Sin embargo, como el conflicto con Moyano, esta controversia es la expresión de un problema general: el «modelo productivo» produce cada vez menos. En consecuencia, aumentan las importaciones, estimuladas por el boom de consumo al que induce el Gobierno. Esta dinámica dispara la inflación y, en consecuencia, quita competitividad al tipo de cambio.
Ahora se agrega una nueva dificultad inoportuna: la incertidumbre política está provocando una mayor salida de capitales. En abril se fueron 1500 millones de dólares, el doble que en enero. Para financiar esa fuga haría falta más que nunca un gran superávit comercial. Salvo que se quiera devaluar, o -que nadie lo tome a mal- enfriar la economía.
Como la inflación
La Presidenta prefiere mandar al puerto al secretario de Comercio a que detenga el ingreso de contenedores. Es como querer frenar la inflación manipulando estadísticas y retando a los sindicalistas. Debe ser tranquilizante imaginar que los problemas están desconectados, y que, detrás de cada uno, sólo hay un enemigo haciendo daño. Pero esa rudimentaria receta se ha agotado. Hasta que advierta que las disfunciones de su «modelo» son sistémicas, Cristina Kirchner está condenada a multiplicarse en infructuosas peleas cuerpo a cuerpo.

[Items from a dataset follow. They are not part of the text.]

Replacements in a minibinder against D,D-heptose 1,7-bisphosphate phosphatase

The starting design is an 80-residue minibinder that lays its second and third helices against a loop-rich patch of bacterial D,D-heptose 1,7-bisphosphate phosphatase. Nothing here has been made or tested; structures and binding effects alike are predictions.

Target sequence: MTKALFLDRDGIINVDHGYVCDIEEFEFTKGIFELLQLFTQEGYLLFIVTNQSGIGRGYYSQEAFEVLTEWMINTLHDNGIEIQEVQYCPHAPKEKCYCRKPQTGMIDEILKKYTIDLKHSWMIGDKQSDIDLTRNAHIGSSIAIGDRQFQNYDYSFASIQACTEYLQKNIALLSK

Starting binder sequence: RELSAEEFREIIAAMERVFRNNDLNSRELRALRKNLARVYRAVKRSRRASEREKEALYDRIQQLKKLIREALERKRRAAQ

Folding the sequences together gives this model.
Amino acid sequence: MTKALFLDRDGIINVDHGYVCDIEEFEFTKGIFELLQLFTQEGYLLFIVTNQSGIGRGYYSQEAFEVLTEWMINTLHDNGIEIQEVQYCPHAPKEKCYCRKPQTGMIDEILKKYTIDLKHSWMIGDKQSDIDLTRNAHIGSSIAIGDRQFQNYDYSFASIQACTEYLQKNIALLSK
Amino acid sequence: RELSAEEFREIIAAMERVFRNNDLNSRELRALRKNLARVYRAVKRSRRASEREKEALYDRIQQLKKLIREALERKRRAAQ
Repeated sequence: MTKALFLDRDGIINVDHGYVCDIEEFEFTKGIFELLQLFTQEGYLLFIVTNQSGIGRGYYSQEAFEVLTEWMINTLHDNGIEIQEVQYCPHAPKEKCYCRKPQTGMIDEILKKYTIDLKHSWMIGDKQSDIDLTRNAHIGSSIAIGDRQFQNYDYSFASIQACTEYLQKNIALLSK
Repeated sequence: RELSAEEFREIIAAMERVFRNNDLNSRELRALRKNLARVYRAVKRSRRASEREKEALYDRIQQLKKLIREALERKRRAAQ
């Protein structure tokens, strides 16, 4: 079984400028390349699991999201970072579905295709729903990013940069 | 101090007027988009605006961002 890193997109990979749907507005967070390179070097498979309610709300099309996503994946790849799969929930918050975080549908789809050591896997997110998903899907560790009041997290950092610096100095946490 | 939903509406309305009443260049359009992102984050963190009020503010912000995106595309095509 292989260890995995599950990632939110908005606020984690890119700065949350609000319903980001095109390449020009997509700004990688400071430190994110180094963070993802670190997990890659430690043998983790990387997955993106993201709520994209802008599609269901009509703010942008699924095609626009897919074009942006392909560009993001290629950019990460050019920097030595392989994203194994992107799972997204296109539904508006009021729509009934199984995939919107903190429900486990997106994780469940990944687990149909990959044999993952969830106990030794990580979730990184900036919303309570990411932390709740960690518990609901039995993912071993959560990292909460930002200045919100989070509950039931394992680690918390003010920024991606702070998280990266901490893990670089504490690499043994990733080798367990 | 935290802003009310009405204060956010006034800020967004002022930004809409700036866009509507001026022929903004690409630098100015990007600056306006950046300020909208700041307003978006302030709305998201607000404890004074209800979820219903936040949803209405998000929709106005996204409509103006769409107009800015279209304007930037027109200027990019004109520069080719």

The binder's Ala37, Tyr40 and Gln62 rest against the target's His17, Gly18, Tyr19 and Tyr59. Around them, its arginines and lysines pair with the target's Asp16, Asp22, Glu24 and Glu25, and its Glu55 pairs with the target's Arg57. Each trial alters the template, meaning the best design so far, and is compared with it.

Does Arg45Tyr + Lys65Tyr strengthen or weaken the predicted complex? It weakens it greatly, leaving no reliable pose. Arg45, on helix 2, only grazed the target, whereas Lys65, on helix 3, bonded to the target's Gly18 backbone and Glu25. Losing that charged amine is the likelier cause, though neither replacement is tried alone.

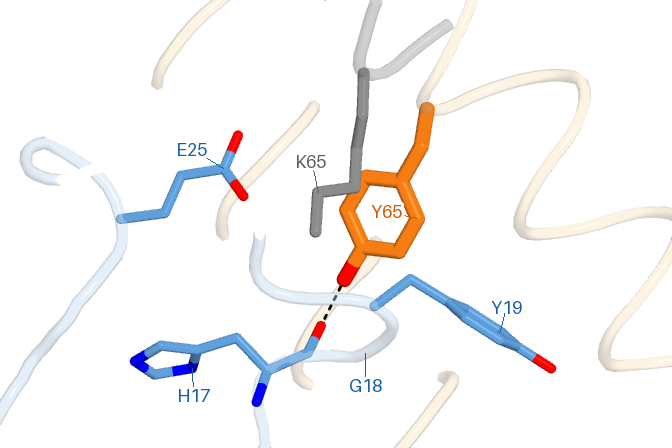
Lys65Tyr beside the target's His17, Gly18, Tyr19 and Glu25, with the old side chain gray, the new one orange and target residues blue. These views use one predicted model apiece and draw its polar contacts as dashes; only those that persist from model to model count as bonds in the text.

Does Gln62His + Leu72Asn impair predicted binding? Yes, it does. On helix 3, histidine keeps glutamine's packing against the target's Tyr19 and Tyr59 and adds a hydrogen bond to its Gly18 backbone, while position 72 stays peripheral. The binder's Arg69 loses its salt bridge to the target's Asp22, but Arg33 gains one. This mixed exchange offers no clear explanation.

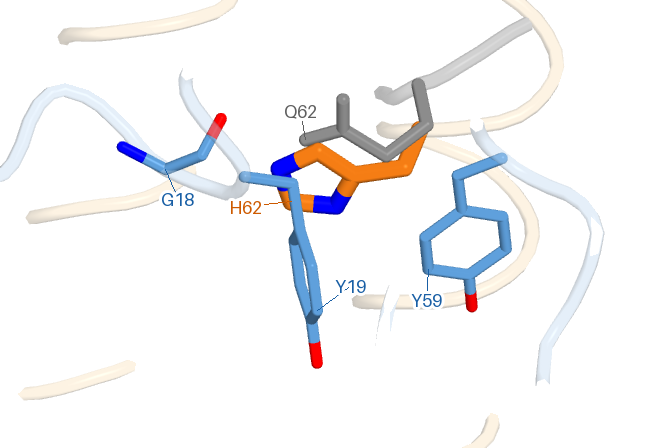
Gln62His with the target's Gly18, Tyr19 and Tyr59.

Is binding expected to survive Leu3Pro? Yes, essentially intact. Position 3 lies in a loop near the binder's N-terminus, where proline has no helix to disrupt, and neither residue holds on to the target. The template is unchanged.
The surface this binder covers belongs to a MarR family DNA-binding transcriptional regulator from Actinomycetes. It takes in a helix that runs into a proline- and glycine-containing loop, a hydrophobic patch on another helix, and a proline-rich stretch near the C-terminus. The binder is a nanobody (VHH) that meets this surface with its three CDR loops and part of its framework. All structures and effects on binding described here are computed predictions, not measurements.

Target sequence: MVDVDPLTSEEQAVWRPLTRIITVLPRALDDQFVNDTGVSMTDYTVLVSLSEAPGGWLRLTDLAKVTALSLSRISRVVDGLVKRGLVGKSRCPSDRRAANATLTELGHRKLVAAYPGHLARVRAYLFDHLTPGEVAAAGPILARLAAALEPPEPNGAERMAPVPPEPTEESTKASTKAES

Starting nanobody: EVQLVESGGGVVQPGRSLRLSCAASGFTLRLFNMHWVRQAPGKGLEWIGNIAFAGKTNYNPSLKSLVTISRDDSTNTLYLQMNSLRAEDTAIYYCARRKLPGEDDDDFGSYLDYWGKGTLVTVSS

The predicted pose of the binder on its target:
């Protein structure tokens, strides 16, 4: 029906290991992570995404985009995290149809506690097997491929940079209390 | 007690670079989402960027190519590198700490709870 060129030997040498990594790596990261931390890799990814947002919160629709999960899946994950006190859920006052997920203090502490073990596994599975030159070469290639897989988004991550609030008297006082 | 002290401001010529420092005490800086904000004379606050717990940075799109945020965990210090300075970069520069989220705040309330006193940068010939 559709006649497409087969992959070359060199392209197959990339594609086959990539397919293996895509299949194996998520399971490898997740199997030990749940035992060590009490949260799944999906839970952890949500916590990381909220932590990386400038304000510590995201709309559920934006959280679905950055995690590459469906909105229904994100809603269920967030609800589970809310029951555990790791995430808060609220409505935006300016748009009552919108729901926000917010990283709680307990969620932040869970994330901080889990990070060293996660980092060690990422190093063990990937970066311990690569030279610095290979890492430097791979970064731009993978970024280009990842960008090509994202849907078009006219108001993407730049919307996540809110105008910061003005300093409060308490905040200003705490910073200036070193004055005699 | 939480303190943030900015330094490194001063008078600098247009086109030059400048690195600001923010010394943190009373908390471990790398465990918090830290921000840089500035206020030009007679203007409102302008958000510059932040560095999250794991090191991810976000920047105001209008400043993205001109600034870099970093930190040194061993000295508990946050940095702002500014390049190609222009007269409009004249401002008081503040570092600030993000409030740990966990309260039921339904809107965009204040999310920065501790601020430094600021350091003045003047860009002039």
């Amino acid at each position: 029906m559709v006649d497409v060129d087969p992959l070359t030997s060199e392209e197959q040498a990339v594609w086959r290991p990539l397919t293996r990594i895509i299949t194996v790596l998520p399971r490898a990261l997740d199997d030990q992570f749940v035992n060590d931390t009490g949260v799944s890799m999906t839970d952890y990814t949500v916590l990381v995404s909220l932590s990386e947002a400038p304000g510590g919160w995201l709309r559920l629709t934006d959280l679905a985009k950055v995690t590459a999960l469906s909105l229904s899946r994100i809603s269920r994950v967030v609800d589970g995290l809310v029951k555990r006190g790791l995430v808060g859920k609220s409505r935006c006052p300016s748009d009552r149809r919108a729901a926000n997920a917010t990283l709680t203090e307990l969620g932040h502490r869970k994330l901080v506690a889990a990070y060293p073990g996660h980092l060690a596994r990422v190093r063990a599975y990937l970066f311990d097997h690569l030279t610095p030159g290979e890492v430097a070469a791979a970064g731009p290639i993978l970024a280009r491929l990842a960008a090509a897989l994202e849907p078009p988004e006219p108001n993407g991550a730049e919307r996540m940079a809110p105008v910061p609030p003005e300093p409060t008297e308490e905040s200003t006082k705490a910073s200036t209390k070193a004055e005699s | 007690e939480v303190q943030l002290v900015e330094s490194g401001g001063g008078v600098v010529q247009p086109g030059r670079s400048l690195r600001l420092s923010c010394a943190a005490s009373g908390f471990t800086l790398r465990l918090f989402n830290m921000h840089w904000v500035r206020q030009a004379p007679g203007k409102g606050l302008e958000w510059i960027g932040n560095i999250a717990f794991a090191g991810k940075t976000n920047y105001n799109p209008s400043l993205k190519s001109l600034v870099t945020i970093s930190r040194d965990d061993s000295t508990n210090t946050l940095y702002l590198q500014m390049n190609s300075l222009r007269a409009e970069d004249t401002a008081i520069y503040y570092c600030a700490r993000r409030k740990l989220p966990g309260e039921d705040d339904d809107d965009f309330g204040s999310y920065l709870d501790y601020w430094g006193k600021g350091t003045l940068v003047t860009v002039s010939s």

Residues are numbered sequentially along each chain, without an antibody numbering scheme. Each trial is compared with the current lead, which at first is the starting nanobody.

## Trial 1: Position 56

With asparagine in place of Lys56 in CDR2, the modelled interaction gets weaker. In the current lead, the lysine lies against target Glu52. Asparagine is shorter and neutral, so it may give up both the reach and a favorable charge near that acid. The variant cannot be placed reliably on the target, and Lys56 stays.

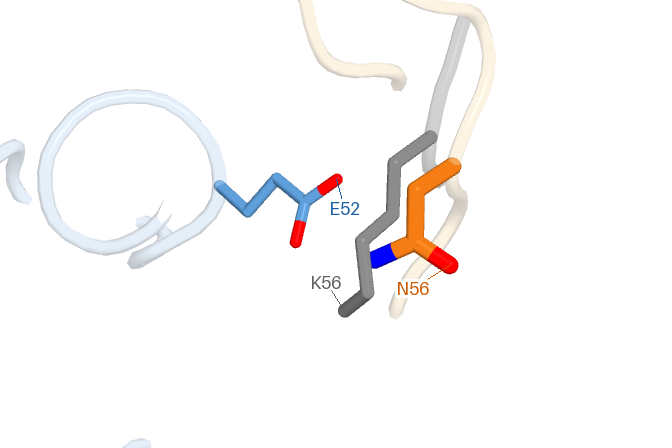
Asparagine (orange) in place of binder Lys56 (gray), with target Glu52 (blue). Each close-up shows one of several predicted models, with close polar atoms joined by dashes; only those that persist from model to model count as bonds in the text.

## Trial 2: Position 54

Una anécdota tal vez la ayude a pensar el problema. De nuevo, el cine. Cuentan que Laurence Olivier desayunaba en el set de filmación de Marathon Man cuando apareció, desaliñado y exhausto, Dustin Hoffman. El inglés lo invitó a compartir la mesa, pero Hoffman se excusó: «Mi personaje tiene hoy una escena muy exigente. Por eso he dejado de bañarme, anoche no dormí y acabo de correr varios kilómetros; prefiero no comer?». Olivier contestó: «¿Y no probó actuando?». Tal vez a la Presidenta le haya llegado la hora de probar con la política económica.